Heuberger currently serves as a board member of Climate-KIC, Europe's largest public-private innovation partnership on climate change and is a member of the Innovation Council of InnoSuisse, the Swiss Innovation Agency. He is also a member of the Advisory Board of the Impact Hub Zurich, a platform for social entrepreneurship, and a member of the Expert Network of the World Economic Forum.

==Bibliography==

- Heuberger R: “Mexico’s Clean Development Mechanism Potential”, Mexico Energy & Sustainability Review, p. 216 ff., 2014
- Heuberger R: “Transparenz im Strommarkt – wie kann die Marktliberalisierung zur Energiewende beitragen?” aus Tobias Reichmuth (Hrsg.) 2014: die Finanzierung der Energiewende in der Schweiz.

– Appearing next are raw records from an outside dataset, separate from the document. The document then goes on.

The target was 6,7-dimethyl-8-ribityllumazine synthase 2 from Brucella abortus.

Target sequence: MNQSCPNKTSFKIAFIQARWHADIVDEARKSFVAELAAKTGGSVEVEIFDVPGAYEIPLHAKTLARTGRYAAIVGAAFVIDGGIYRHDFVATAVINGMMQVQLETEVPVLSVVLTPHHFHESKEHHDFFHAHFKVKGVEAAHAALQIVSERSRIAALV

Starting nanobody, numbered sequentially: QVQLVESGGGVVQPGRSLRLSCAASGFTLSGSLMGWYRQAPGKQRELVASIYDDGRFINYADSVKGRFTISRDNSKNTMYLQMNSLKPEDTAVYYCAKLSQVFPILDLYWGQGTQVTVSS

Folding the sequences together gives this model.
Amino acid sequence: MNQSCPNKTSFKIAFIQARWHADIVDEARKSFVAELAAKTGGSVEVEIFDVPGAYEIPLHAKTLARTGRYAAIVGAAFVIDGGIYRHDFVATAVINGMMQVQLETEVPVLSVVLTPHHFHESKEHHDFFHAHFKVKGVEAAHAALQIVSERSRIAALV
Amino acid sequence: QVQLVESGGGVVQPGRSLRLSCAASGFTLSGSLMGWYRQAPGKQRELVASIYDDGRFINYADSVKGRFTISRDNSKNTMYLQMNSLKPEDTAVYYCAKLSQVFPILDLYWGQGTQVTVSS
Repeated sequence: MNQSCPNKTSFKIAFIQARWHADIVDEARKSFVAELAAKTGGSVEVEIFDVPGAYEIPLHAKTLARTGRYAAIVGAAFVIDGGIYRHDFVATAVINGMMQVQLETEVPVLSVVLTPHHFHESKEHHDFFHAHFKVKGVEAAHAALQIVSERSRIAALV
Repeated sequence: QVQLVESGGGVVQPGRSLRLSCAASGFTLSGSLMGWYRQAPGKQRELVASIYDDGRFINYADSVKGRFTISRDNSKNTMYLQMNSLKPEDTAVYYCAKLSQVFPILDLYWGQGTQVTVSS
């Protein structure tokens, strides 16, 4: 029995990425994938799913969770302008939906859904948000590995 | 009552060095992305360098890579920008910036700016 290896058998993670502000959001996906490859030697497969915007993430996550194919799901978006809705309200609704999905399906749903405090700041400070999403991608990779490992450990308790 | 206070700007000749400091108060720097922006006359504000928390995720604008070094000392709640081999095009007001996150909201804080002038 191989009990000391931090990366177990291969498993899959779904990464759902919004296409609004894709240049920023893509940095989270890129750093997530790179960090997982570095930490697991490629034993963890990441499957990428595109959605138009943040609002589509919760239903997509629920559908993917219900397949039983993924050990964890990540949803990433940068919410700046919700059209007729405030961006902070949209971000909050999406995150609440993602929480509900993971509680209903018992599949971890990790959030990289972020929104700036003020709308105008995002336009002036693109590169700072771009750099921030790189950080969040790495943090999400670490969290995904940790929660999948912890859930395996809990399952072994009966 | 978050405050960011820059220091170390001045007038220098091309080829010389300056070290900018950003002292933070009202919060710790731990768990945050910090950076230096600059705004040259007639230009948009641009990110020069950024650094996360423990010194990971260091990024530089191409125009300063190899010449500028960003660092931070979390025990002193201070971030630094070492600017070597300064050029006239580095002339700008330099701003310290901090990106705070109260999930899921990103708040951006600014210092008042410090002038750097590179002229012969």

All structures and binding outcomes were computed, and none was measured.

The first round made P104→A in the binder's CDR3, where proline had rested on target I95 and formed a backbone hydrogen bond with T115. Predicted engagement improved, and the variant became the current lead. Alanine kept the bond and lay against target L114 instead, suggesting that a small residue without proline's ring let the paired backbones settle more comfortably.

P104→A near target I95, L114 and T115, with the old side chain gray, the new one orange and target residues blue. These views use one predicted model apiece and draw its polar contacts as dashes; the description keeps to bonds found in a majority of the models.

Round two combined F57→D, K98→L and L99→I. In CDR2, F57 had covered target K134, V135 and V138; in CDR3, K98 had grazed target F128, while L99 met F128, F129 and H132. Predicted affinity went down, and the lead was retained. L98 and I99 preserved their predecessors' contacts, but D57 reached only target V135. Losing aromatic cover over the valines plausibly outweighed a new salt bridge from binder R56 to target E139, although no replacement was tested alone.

Bestandsaufnahme, Massnahmen, Investitionsmöglichkeiten. NZZ Libro: Zürich, S. 69 f., 2014
- Heuberger R.: 'Der globale CO2-Handel nach der Klimakonferenz in Cancun, Umweltrecht in der Praxis' URP 2010 365, S. 821 f., 2010
- Heuberger Renat, Brent Alan, Santos, Luis, Sutter Christoph, Imboden Dieter, "CDM Projects under the Kyoto Protocol: A Methodology for Sustainability Assessment – Experiences from South Africa and Uruguay", "Environment, development and sustainability : a multidisciplinary approach to the theory and practice of sustainable development", Springer, doi:10.1007/s10668-005-9002-7, 2007.
- Heuberger R, Thomas F, "Quality standards for micro-climate protection projects""Qualitäts-Standards für Mikro-Klimaschutz-Projekte", Umwelt-Fokus, 2004.
- Renat Heuberger, Alan Brent, Luis Santos, Christoph Sutter, Dieter Imboden, "Evaluating projects that are potentially eligible for Clean Development Mechanism (CDM) funding in the South African context: A case study to establish weighting values for sustainable development criteria", ETH, doi:10.3929/ethz-a-004498711, 2003.